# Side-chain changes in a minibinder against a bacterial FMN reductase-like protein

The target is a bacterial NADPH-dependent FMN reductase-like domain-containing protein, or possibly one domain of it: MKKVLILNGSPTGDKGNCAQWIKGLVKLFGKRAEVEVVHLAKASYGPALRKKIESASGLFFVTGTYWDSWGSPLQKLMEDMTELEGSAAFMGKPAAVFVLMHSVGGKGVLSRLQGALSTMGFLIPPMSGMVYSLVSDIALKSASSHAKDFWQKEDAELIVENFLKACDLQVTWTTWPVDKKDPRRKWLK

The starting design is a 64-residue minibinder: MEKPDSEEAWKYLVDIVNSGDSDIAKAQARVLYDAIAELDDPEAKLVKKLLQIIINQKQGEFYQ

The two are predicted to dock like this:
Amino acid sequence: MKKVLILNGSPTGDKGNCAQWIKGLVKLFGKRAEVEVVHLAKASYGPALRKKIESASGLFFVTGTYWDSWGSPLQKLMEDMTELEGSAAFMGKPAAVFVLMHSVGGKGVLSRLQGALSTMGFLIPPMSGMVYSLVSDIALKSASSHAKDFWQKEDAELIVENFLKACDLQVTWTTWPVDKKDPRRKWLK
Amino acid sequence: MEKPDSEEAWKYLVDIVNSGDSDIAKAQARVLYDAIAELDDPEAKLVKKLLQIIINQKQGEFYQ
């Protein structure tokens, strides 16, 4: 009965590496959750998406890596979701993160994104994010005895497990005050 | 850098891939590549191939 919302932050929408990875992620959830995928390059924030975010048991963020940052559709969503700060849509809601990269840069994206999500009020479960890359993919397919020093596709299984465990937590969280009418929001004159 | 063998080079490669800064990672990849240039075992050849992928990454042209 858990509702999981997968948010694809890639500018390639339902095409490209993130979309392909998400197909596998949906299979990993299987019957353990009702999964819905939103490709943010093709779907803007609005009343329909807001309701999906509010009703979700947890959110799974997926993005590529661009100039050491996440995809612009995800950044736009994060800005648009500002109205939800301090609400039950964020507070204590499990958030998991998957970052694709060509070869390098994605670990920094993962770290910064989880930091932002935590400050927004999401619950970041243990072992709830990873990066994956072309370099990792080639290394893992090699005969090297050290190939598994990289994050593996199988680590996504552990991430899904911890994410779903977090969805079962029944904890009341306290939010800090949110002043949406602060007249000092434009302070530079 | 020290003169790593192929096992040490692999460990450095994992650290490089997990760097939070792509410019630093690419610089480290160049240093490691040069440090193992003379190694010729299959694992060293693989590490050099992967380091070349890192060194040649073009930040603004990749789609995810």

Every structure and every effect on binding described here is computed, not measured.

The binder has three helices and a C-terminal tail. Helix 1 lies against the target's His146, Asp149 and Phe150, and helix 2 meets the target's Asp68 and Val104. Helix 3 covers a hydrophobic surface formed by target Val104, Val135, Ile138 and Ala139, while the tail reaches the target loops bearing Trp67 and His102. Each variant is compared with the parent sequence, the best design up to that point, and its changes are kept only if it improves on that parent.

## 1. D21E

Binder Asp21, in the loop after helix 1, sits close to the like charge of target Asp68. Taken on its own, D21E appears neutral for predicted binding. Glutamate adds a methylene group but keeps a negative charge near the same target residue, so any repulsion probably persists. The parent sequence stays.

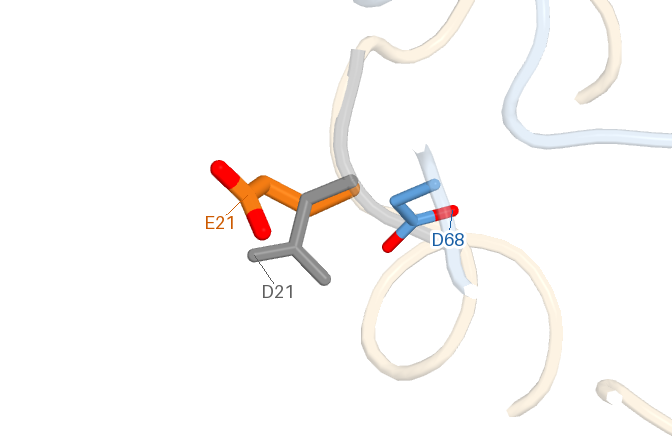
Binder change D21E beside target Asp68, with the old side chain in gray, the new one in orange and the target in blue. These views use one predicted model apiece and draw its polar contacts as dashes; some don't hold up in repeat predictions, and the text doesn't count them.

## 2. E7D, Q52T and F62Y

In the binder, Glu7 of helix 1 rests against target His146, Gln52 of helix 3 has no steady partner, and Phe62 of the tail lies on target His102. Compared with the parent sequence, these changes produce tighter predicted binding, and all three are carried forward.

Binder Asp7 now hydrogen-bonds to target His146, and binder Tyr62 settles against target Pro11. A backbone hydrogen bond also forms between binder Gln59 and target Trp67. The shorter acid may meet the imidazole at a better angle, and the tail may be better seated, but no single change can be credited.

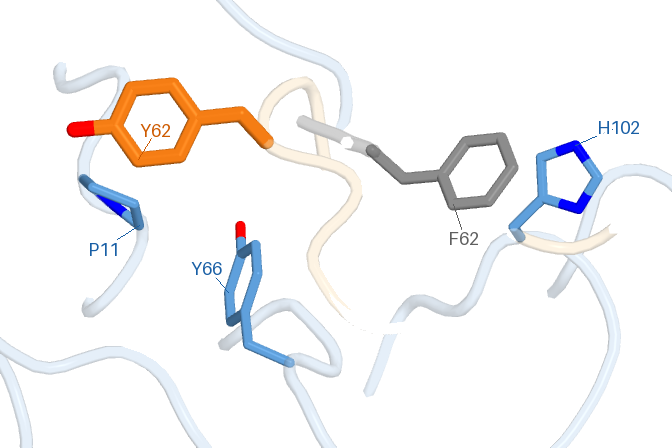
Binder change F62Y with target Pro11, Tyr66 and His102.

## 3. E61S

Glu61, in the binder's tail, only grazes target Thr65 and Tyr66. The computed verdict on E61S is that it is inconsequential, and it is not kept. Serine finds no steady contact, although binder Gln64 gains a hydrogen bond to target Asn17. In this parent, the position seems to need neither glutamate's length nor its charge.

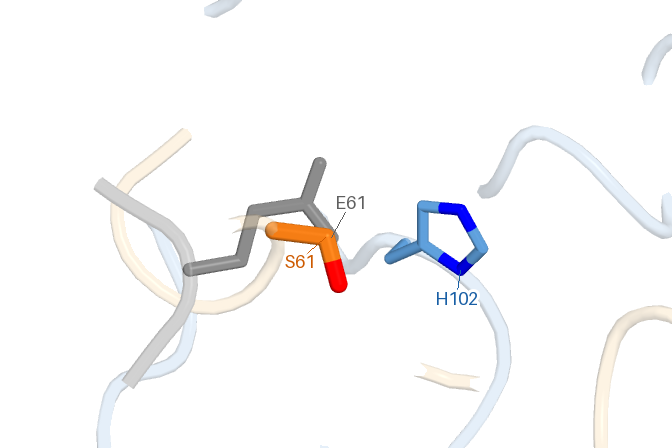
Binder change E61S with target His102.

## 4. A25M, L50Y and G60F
------------------------------------------------
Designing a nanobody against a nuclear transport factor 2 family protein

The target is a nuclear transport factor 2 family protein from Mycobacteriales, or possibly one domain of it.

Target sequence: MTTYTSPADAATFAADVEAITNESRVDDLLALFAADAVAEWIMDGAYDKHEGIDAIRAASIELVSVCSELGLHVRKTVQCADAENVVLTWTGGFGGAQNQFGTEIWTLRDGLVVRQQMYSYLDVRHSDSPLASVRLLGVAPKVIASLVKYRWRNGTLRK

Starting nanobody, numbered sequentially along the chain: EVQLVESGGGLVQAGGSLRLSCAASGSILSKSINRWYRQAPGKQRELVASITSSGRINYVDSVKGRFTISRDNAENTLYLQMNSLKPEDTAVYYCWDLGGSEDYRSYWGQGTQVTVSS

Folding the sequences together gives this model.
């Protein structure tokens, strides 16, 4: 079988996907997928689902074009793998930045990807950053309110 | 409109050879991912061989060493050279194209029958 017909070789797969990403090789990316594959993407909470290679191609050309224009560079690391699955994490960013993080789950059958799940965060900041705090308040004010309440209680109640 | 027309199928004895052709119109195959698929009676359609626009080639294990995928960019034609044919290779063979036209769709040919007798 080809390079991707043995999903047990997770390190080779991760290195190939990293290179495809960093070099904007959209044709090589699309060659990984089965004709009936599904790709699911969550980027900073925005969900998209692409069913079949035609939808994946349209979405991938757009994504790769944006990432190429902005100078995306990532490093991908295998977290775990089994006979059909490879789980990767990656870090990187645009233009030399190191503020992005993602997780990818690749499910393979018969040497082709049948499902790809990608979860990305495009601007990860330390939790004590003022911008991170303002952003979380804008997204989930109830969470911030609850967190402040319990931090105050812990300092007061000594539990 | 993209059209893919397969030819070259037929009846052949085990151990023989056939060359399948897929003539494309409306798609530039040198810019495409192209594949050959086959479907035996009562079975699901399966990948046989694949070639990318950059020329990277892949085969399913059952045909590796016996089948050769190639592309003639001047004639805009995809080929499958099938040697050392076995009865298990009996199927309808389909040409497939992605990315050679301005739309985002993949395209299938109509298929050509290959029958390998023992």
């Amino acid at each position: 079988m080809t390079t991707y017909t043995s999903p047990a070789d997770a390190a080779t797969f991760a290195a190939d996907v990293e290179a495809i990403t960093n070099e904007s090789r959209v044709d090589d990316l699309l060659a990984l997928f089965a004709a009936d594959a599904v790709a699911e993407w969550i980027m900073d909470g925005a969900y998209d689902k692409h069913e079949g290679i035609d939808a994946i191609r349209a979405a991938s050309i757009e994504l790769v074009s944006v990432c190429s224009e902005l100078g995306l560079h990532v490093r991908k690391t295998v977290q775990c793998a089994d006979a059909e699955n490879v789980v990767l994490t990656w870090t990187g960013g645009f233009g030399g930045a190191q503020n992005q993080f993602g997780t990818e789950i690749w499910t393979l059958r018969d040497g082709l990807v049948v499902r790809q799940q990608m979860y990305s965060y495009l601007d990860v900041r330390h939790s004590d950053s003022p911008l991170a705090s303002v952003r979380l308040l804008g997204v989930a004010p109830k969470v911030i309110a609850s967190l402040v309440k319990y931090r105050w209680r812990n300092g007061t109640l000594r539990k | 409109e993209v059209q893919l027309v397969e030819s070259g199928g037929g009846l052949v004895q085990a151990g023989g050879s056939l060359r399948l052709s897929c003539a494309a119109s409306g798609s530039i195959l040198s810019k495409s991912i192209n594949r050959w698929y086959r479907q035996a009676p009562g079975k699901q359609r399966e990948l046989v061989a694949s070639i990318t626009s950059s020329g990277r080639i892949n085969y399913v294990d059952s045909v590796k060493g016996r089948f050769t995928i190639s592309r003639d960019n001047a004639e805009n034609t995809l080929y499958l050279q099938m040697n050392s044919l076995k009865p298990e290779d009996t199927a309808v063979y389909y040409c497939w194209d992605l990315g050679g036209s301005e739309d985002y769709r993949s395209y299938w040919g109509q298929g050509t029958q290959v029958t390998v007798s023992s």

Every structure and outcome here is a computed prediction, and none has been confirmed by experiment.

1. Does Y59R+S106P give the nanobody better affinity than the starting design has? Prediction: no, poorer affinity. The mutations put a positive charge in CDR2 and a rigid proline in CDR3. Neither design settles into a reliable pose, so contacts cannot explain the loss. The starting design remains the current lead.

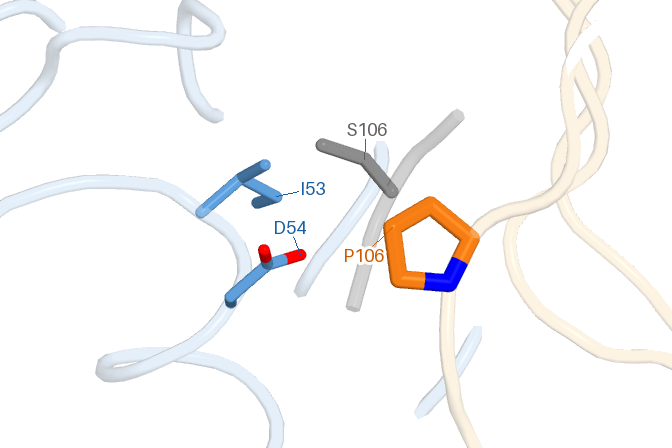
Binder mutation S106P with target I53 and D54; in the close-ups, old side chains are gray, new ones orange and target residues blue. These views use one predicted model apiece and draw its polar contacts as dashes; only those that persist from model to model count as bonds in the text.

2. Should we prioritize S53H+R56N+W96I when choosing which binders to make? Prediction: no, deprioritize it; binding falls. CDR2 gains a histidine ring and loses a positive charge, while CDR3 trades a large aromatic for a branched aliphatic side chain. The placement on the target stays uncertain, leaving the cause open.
------------------------------------------------
(REQUIREMENT):
State how many lines of the records contain the word "with". Give that number alone.

(REPLY TO THE EXERCISE):
6